During the first few days of the ethnic clashes, there was total failure of the administration in containing the law-and-order problem as well as of the governments of both the States in dealing with the dangerous situation firmly and also in apprehending the ring leaders of rioters. There was also failure in organizing speedy rescue-and-relief operations. There are also allegations against the local/district administration of not taking immediate actions to stop the rioters from committing the mayhem, either due to connivance or incompetence.
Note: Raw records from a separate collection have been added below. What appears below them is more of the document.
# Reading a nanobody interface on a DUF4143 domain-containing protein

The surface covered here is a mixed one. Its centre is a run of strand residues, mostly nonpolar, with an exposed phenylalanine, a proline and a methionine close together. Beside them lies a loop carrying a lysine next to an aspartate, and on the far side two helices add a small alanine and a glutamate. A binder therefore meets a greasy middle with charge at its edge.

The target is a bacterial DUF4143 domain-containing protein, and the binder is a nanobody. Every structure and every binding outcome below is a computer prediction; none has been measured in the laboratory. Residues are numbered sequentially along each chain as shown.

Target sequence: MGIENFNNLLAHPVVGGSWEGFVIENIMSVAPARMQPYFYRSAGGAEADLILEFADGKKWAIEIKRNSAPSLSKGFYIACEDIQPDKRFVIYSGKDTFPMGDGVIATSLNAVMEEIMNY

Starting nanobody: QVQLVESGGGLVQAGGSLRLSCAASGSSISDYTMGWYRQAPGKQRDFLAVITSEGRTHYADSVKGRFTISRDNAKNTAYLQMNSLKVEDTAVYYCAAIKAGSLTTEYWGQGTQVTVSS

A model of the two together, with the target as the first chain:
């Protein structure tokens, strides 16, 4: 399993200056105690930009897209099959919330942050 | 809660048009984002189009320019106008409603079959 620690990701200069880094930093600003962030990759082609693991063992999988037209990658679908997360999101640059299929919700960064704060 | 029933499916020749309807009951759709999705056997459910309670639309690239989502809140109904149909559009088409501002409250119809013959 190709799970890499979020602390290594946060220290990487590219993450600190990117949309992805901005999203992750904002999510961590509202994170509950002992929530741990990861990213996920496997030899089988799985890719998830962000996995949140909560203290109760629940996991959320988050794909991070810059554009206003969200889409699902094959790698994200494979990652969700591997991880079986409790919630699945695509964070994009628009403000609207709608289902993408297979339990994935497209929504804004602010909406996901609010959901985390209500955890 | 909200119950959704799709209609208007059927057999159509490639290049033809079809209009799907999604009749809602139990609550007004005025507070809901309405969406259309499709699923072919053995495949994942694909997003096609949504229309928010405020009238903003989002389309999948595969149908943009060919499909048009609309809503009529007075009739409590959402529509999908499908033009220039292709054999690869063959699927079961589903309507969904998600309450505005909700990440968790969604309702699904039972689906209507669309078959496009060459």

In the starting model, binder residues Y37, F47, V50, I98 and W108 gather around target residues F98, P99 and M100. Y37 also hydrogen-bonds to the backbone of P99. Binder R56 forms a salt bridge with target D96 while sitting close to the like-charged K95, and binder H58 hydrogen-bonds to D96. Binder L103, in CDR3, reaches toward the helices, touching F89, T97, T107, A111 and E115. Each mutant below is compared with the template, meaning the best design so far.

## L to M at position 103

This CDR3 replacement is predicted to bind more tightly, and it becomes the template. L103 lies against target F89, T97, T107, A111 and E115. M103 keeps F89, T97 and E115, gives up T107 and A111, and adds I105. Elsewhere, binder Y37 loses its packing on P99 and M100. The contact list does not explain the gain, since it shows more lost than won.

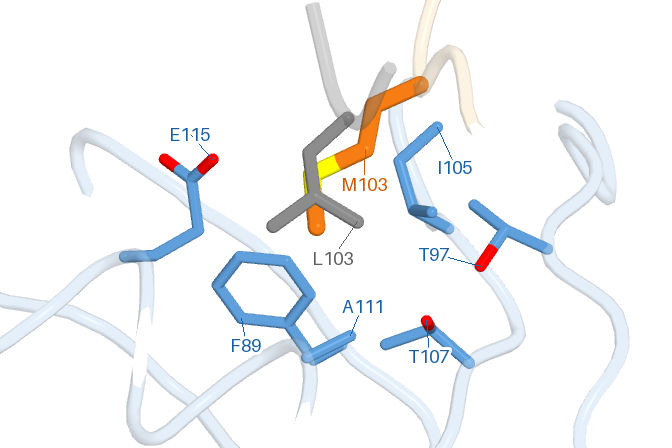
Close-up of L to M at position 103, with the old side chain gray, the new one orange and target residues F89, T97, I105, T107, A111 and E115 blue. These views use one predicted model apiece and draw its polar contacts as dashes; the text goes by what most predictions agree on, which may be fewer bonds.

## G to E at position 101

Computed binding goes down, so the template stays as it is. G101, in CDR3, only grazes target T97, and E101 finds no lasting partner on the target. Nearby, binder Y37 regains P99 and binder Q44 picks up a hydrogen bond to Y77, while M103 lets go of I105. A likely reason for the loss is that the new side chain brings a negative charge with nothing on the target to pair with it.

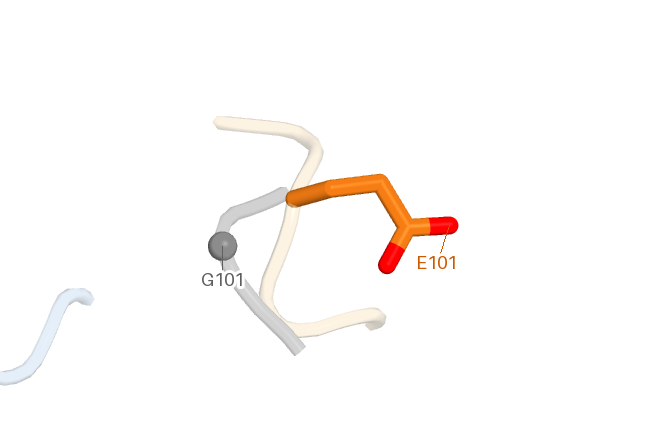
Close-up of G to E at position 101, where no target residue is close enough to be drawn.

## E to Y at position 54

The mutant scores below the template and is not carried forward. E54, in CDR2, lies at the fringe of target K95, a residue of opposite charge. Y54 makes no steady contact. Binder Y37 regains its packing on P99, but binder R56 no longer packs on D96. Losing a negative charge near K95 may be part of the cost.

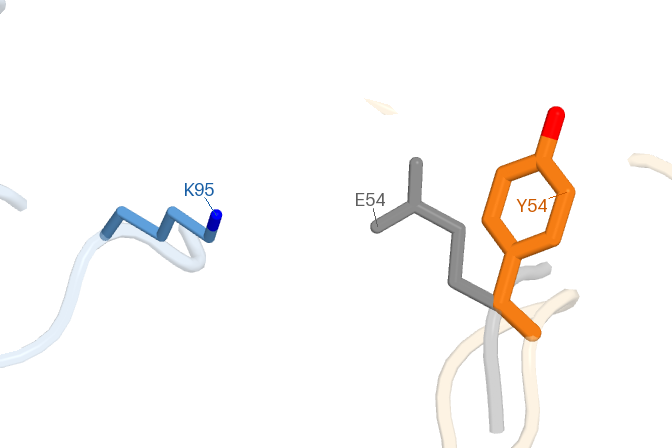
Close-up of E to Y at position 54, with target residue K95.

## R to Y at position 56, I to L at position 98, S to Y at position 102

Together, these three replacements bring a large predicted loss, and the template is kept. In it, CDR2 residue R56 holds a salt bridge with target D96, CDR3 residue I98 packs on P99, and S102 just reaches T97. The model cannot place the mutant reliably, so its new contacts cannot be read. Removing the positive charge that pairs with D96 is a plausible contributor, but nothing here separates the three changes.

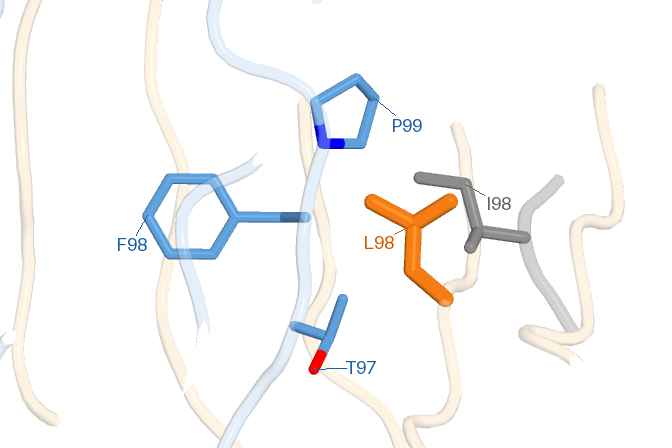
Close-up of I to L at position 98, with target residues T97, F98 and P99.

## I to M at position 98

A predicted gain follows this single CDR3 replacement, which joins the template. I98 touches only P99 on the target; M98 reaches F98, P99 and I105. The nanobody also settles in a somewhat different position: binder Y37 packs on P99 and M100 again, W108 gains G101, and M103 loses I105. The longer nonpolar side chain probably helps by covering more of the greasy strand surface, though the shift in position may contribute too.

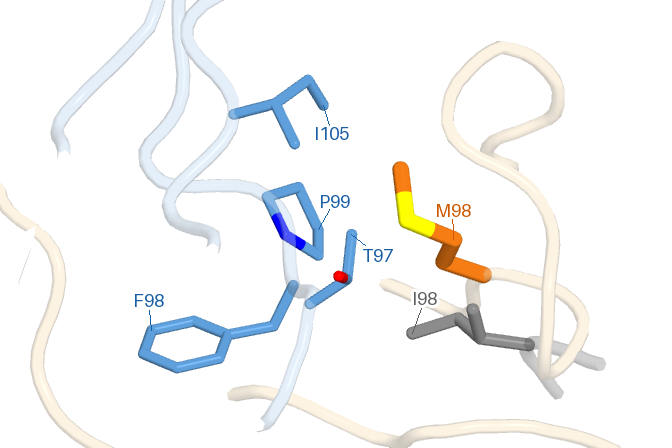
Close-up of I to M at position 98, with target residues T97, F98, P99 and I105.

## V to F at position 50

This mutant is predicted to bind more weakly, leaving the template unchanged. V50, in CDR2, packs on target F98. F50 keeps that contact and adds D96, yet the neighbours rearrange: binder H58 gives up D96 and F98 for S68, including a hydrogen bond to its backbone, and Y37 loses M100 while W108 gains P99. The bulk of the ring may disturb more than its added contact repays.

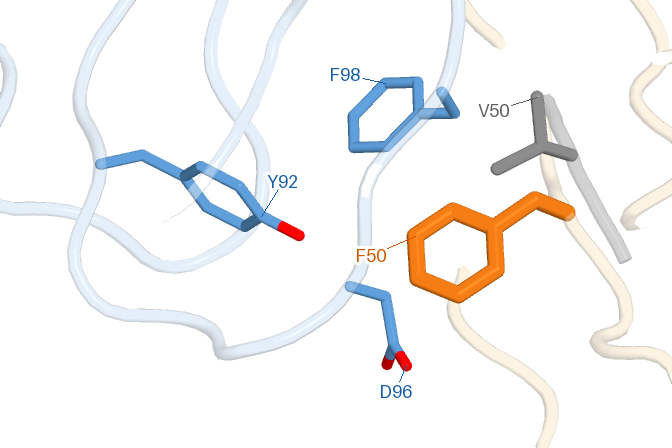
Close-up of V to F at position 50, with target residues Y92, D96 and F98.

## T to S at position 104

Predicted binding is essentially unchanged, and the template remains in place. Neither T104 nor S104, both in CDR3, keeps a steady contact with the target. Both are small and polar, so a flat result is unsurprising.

The Union Home Minister had to ask the governments of both the Congress-ruled States to organize ‘‘joint patrolling’’ and formulate ‘‘joint strategies’’ to deal with the situation effectively and quell the violence and also to bring the perpetrators to book; but this advice was not acted upon with the promptitude it deserved.
In view of a number of conflicting factors and also the alleged nexus among the Church, militant outfits, Bangladeshi Muslims (illegal immigrants) and political leaders across party lines, as well as the dubious role of some NGOs as brought out in the GRPC’s memorandum to the Prime Minister, a thorough probe into the clashes by the National Investigation Agency (NIA) is called for. Simultaneously, all possible measures need to be taken by the Centre and the two States to bring solace to, and adequately rehabilitate, the displaced families.